Activation of p53 By Novel MDM2 Antagonist RG7388 Overcomes AML Inherent and Acquired Resistance to Bcl-2 Inhibitor ABT-199 (GDC-0199)

Background: Acute myeloid leukemia (AML) is characterized by the clonal expansion of immature myeloid cells. AML is treated primarily with chemotherapy, but the 5-year survival rate has only marginally increased over the past few decades, highlighting the need for novel therapies to achieve higher cure rates with more acceptable toxicities.

Bcl-2 family proteins, together with TP53, are the central regulators of apoptosis. Overexpression of Bcl-2 protein is associated with leukemia progression and chemoresistance. We have observed elevated expression of Bcl-2 in AML and recently demonstrated that Bcl-2 inhibition by ABT-199 effectively induced apoptosis in AML (Pan, et.al., Cancer Discovery, 2014). However, resistance to ABT-199 was observed in cells expressing high levels of Mcl-1 or Bcl-xL. Moreover, a recent study showed heterogeneous but overlapping expression of Bcl-2, Mcl-1, and Bcl-xL proteins in 577 AML patient samples (Bogenberger, et. al., Leukemia, 2014).

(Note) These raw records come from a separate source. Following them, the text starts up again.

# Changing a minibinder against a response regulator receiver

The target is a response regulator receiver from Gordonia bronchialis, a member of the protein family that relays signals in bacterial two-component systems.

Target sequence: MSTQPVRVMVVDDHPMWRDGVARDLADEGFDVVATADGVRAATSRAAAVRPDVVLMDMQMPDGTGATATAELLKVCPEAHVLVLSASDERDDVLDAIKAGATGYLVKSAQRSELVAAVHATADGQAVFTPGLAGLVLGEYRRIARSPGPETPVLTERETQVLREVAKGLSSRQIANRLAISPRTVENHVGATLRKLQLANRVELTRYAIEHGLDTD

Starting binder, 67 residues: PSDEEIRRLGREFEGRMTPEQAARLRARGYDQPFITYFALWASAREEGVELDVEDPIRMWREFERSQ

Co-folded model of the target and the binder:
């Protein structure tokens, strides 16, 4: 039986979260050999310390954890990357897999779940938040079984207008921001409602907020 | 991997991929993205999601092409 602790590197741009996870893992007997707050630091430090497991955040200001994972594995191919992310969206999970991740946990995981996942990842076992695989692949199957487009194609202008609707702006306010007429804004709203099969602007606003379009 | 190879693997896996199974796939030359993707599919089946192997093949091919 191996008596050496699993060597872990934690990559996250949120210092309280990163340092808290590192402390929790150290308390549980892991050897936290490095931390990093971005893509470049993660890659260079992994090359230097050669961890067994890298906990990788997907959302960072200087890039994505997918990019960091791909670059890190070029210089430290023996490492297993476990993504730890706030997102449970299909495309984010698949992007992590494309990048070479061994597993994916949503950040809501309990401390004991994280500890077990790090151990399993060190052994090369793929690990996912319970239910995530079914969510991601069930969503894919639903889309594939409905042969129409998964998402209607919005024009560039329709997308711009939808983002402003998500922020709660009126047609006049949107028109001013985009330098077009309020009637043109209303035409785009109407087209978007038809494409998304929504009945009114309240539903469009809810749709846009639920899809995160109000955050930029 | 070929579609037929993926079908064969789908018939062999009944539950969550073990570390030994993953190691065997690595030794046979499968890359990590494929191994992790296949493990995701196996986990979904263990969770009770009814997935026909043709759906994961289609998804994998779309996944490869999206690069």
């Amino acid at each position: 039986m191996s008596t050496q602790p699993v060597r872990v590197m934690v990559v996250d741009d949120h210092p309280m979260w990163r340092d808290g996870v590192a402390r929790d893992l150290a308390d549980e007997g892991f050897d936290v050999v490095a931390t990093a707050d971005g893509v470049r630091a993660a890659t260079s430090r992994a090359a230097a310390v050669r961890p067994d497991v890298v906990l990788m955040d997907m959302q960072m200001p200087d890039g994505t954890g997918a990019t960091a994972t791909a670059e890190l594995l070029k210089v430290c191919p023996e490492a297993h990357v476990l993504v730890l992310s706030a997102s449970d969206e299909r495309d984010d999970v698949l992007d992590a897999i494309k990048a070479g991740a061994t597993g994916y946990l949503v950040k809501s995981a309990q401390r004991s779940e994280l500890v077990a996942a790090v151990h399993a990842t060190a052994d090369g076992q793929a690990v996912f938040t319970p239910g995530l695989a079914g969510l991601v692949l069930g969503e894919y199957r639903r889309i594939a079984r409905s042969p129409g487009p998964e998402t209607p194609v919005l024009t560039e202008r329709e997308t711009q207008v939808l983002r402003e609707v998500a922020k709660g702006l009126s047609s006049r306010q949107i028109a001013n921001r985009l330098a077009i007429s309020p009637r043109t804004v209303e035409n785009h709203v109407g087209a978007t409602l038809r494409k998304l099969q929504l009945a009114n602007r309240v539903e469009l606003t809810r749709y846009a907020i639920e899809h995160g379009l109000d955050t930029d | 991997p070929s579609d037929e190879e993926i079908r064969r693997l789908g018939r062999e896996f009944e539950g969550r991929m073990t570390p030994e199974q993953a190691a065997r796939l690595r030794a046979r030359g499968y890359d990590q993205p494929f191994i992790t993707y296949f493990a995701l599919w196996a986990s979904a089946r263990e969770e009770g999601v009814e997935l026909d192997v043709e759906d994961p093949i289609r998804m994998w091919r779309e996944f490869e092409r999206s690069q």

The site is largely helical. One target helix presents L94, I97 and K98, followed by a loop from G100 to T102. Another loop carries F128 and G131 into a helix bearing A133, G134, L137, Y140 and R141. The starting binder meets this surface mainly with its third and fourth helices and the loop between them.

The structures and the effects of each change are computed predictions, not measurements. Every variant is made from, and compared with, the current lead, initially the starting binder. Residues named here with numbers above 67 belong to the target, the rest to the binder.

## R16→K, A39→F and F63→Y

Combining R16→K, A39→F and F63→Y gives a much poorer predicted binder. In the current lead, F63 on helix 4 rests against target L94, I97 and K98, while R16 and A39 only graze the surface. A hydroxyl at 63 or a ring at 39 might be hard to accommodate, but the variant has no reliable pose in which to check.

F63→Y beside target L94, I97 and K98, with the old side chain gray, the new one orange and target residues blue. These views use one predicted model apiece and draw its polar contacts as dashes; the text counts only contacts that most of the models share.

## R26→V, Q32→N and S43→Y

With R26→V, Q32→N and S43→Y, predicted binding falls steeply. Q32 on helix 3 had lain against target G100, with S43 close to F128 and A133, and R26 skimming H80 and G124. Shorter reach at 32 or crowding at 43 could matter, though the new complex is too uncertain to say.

Although common in solid tumors, p53 mutations are relatively rare in AML. However, p53 functions are diminished by overexpression of MDM2 protein, an E3 ubiquitin ligase of p53 and an inhibitor of p53 transactivation. We previously reported MDM2 overexpression in 53% of primary AMLs (Kojima et al., Blood, 2005). Our group also demonstrated that p53 activation by Nutlins, the prototypical MDM2 inhibitors, induced apoptosis and growth inhibition in AML.

Rationale: Since p53 activation by MDM2 inhibitors upregulates pro-apoptotic Bcl-2 proteins like NOXA, PUMA, and Bax, which counteract Mcl-1 and Bcl-xL, we hypothesized that the second-generation MDM2 inhibitor RG7388 could overcome AML resistance to Bcl-2-specific ABT-199, and that the combination could synergistically enhance apoptosis in AML.

Results: We first demonstrated that RG7388 induced apoptosis exclusively in p53 wild type (wt) cells. RG7388 was essentially ineffective in p53 mutant or null AML cell lines such as HL-60, KG1 and THP1 (48h IC₅₀s > 5 μM). Nonetheless, it showed high potency against p53 wt cell lines (48h IC₅₀s: MOLM13 = 21.7 nM, MV-4-11 = 29.2 nM). Furthermore, stable knockdown of TP53 rendered the wt cell lines completely resistant to RG7388 (IC₅₀s > 5 μM), confirming TP53-specificity. To study if RG7388 was able to overcome inherent resistance to ABT-199, we tested its efficacy on OCI-AML3 cells, which are inherently resistant to ABT-199, AraC and Idarubicin. As a single agent, RG7388 potently killed OCI-AML3 cells (48h IC₅₀ = 148 nM). Importantly, RG7388 was ~20-fold more effective in OCI-AML3 cells than its predecessors Nutlin-3a and RG7112. We also examined the time- and dose-response of RG7388 in several genetically diverse AML cell lines (p53 wt) and found that 100 nM RG7388 was able to induce apoptosis and inhibit cell growth within 12 h.

Next we studied whether RG7388 synergizes with ABT-199 to kill the refractory OCI-AML3 cells. A combination index of 0.35 (Chou-Talalay method) indicated a strong synergy between the two compounds. The combination exhibited higher activity in killing OCI-AML3 cells than either agent alone (48h IC₅₀s: ABT-199 = 1680 nM, RG7388 = 148 nM, ABT+RG = 28 nM). Similar synergy was observed in additional AML cell lines and in primary samples. Next, we generated ABT-199 resistant cells by continuous exposure of initially sensitive AML cells to escalating concentrations of ABT-199. While 1000 nM ABT-199 had no effects on the viability of these cells, additional treatment with 30 nM RG7388 effectively killed them. This finding suggested that RG7388 was able to overcome acquired resistance to ABT-199. The mechanisms underlying this resensitization and its synergism with ABT-199 are under investigation using in vitro and in vivo model systems.

Conclusions: The novel MDM2 inhibitor RG7388 induces growth arrest and apoptosis selectively in p53 wt AML cells. Importantly, the combination of RG7388 with ABT-199 synergistically induced apoptosis in AML cell lines and primary patient cells, and RG7388 was able to overcome inherent or acquired resistance to ABT-199. Since both Bcl-2 and MDM2 overexpression are associated with poor prognosis in AML, the proposed combination of the two clinical-stage compounds could have considerable clinical potential. We will report on ongoing experiments with primary AML cells in NSG mice to determine the potential of this combinatorial approach to eliminate AML stem cells.